→ **WORK TO BE COMPLETED**: In the data below, which lines hold "that"? Copy every one.

Data items:
*** Block opens ***
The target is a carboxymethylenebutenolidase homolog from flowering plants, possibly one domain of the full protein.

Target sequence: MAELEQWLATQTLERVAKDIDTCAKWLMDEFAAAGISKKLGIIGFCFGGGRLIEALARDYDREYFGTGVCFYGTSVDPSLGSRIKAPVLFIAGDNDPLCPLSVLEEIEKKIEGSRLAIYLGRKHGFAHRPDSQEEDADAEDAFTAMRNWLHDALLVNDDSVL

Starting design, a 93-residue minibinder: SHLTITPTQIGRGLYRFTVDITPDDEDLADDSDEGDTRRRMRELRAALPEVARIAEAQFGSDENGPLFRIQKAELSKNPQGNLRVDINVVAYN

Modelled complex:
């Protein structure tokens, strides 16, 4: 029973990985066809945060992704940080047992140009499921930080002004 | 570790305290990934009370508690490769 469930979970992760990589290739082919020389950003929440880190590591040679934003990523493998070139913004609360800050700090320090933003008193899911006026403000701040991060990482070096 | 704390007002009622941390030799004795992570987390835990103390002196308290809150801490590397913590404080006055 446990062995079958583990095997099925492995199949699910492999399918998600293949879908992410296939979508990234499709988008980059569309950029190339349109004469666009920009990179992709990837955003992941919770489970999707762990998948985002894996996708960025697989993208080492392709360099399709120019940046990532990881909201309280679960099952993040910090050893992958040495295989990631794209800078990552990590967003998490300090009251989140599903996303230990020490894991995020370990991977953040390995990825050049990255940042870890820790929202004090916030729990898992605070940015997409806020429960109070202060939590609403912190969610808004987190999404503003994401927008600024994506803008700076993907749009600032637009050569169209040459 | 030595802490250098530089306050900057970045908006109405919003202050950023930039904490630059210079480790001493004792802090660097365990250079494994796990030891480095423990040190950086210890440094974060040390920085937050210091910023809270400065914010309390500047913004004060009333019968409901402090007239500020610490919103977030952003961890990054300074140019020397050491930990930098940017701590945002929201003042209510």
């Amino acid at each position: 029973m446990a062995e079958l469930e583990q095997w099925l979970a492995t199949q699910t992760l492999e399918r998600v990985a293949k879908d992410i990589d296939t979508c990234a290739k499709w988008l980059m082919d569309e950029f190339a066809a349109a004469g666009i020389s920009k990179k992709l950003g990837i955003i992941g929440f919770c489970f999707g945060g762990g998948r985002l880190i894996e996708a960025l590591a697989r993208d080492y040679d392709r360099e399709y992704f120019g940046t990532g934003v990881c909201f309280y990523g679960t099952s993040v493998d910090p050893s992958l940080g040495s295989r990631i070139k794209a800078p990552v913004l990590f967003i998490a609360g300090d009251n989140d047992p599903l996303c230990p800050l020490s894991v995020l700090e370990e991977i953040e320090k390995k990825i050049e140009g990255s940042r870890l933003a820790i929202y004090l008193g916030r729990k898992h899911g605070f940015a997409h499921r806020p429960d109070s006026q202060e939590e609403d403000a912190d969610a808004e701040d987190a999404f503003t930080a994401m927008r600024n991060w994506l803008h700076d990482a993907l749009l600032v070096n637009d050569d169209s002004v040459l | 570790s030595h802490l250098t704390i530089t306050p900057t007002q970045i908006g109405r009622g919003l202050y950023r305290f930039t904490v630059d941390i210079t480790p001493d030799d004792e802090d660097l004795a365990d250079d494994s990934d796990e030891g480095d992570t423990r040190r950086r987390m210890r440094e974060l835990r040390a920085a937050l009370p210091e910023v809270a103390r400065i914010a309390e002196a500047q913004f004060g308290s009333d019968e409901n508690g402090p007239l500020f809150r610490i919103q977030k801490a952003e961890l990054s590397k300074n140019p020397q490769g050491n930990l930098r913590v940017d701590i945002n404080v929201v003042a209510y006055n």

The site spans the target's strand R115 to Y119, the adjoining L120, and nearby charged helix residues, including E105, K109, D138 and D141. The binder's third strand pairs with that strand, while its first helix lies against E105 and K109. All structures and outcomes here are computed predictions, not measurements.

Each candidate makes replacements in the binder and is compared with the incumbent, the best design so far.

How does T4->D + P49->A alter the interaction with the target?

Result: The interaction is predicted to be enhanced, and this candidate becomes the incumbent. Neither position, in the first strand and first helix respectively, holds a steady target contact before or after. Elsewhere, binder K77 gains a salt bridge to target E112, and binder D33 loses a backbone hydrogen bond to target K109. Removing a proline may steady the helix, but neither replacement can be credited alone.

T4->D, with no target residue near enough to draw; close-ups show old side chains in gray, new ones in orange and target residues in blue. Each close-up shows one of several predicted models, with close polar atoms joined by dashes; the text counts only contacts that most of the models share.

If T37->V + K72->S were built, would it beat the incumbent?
*** Block closes ***
→ **RESPONSE TO THE EXERCISE**:
The site spans the target's strand R115 to Y119, the adjoining L120, and nearby charged helix residues, including E105, K109, D138 and D141. The binder's third strand pairs with that strand, while its first helix lies against E105 and K109. All structures and outcomes here are computed predictions, not measurements.
T4->D, with no target residue near enough to draw; close-ups show old side chains in gray, new ones in orange and target residues in blue. Each close-up shows one of several predicted models, with close polar atoms joined by dashes; the text counts only contacts that most of the models share.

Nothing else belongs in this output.